Will the Obama visit help Marbella’s image?
A couple of years ago I worked for clients who for health reasons needed to buy a property in a 'warm winter' destination.
So Michelle Obama’s choice makes sense to me; the weather is guaranteed to be splendid, with none of the violent electrical storms that can ruin the weather for days further north in the Mediterranean.
The lady of the house was a New Zealander so they had always gone there for a bit of warmth in the northern winter but they were finding the long flight and 11 hour time change less appealing with every passing year. So this new property had to be in the northern hemisphere with a flight time of a couple of hours from the UK., in other words, mainland Europe. A bit of research told them that there was really only one destination that would give them the winter climate they wanted and that was Mediterranean southern Spain. As they didn’t know their way around they decided to use The Property Finders to guide them and after speaking to them I reckoned that the only place that would give them the mix they wanted was Marbella or very close by.
They were sceptical. Their expectations were low because like a lot of people they had been influenced by what they had read and heard about the place and as this made it sound so dire they had stayed away. So my first job was to give them an overview of the town and surrounding area and I still remember their reaction when we drove along the main avenue with the jacarandas trees in bloom, peeked at the Old Town and the beaches; they were astounded. From the sneering, negative comments they had seen online and in the press they were expecting a down-market, high-rise mess, what they saw couldn’t have been more different.
I was reminded of these clients yesterday when I read the piece in The Times by Anne Ashworth, the editor of their Friday property supplement, Bricks and Mortar –’Ignore the snobs, Marbella is ideal for the Obamas’. I think she is absolutely right and I’m in no doubt that most of the people who are so sniffy and dismissive of Marbella have never actually been there.
Marbella the town isn’t large.
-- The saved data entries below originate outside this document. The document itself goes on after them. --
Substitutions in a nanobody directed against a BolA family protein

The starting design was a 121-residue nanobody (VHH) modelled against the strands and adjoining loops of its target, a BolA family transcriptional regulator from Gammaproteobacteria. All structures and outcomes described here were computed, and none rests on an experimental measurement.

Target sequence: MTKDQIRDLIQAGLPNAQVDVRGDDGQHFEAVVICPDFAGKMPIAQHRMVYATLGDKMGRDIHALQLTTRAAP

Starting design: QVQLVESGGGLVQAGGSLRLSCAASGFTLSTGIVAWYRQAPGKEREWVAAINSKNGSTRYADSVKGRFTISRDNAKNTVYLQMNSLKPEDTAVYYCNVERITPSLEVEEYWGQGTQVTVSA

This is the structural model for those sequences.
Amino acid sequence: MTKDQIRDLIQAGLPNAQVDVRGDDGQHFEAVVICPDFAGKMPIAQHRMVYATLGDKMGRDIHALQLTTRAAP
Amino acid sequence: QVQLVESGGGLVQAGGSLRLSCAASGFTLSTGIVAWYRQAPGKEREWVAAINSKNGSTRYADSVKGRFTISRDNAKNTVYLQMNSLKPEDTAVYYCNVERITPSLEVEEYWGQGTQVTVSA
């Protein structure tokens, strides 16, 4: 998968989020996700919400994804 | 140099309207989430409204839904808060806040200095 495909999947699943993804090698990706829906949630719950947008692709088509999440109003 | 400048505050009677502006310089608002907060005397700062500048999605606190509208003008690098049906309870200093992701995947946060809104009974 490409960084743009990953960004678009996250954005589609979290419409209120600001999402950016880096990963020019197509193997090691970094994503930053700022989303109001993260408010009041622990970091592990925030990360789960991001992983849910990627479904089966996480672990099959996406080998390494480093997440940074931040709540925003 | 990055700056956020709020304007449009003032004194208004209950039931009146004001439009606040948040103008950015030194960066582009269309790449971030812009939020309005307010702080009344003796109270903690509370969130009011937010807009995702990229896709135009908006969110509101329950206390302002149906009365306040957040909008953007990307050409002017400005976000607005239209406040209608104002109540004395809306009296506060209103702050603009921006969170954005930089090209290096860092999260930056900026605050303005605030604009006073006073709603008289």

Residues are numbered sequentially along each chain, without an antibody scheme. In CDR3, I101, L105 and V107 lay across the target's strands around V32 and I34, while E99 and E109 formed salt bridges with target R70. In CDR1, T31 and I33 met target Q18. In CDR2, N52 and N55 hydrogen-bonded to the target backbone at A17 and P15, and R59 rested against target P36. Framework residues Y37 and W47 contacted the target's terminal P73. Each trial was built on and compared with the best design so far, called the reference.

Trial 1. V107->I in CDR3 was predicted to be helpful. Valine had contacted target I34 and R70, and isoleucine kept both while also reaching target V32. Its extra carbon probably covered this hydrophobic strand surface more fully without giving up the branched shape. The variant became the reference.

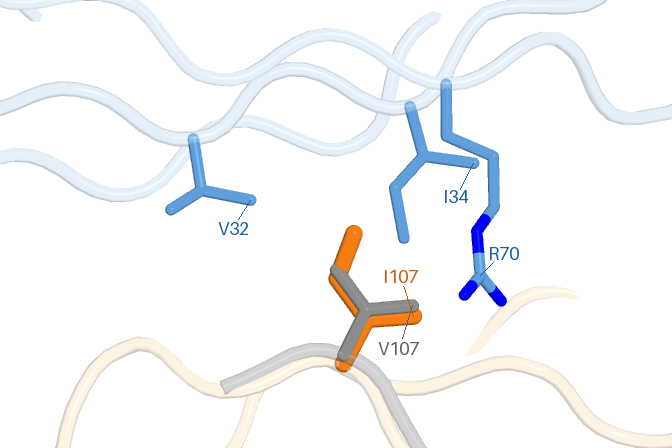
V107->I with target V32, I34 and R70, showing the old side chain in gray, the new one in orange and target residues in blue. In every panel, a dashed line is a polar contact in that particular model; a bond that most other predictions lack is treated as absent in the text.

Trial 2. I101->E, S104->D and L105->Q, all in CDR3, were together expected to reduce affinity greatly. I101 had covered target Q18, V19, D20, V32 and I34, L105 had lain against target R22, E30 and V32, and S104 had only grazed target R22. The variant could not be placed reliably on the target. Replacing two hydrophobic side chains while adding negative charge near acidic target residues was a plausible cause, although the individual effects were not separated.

It is a charming Spanish town with lovely beaches, an historic Old Town dating back to Roman and Moorish times and a delightful Alameda where, as in all Spanish towns and villages, the locals still go for a stroll and a chat in their finery of an evening, just as they have done for generations. In town last week for a signing at the notary I was struck, as ever, by how smartly people were dressed. Business people in business gear in spite of the 35 degree heat and not a bikini top or bare chest in sight, other than at the beach, while in many parts of the Costa del Sol this revolting and inappropriate dress code is de rigueur. Do these people not pack street clothes?
A big part of Marbella’s image problem is precisely because it is on the Costa del Sol, three small words that seem to be shorthand for grottiness and down-market tourism and in parts of the coasts that’s a fair description but Marbella is in a different class. Another part of the problem is that everyone wants that class to rub off on them – I’ve seen developers try to market their product as Marbella when it is fully 40kms away. In reality, the Marbella effect covers a very limited area and outside of this, while you may be close, you are somewhere else. Marbella’s reputation as an upmarket destination dates from the founding of The Marbella Club in the 1960s, unashamedly exclusive and my hope is that with the collapse of the mass market property market it will return to exactly that, something of a jewel that still sparkles more brightly than the surrounding mish-mash.
So Michelle Obama’s choice makes sense to me; the weather is guaranteed to be splendid, with none of the violent electrical storms that can ruin the weather for days further north in the Mediterranean. Marbella and Puerto Banús are full of chic shops and expensive dining but if you know where to go it is still possible to lean up against a counter with your foot resting on a rail and eat tapas with the locals at €1.50 a pop. As for the beaches if when you think of the Costa del Sol you only imagine rows of sun loungers with a body on each one then you don’t know Marbella. Yes, there are the smart beach clubs for all day partying but there are also quiet beaches of sand dunes and a short walk to the nearest chiringuito, Andalucía’s fish restaurants on the sand, for a lunch of the freshest fish imaginable.
The Obama visit has really lifted the mood and ‘Thank you for choosing Marbella’ signs have popped up all over. Hard to put a price on the PR value. Just a shame she is not staying longer to find out just how much there is to do.
And did my clients overcome their scepticism about Marbella and buy? Of course they did, an apartment in a gated community about three minutes from Puerto Banús and 100 metres to the beach.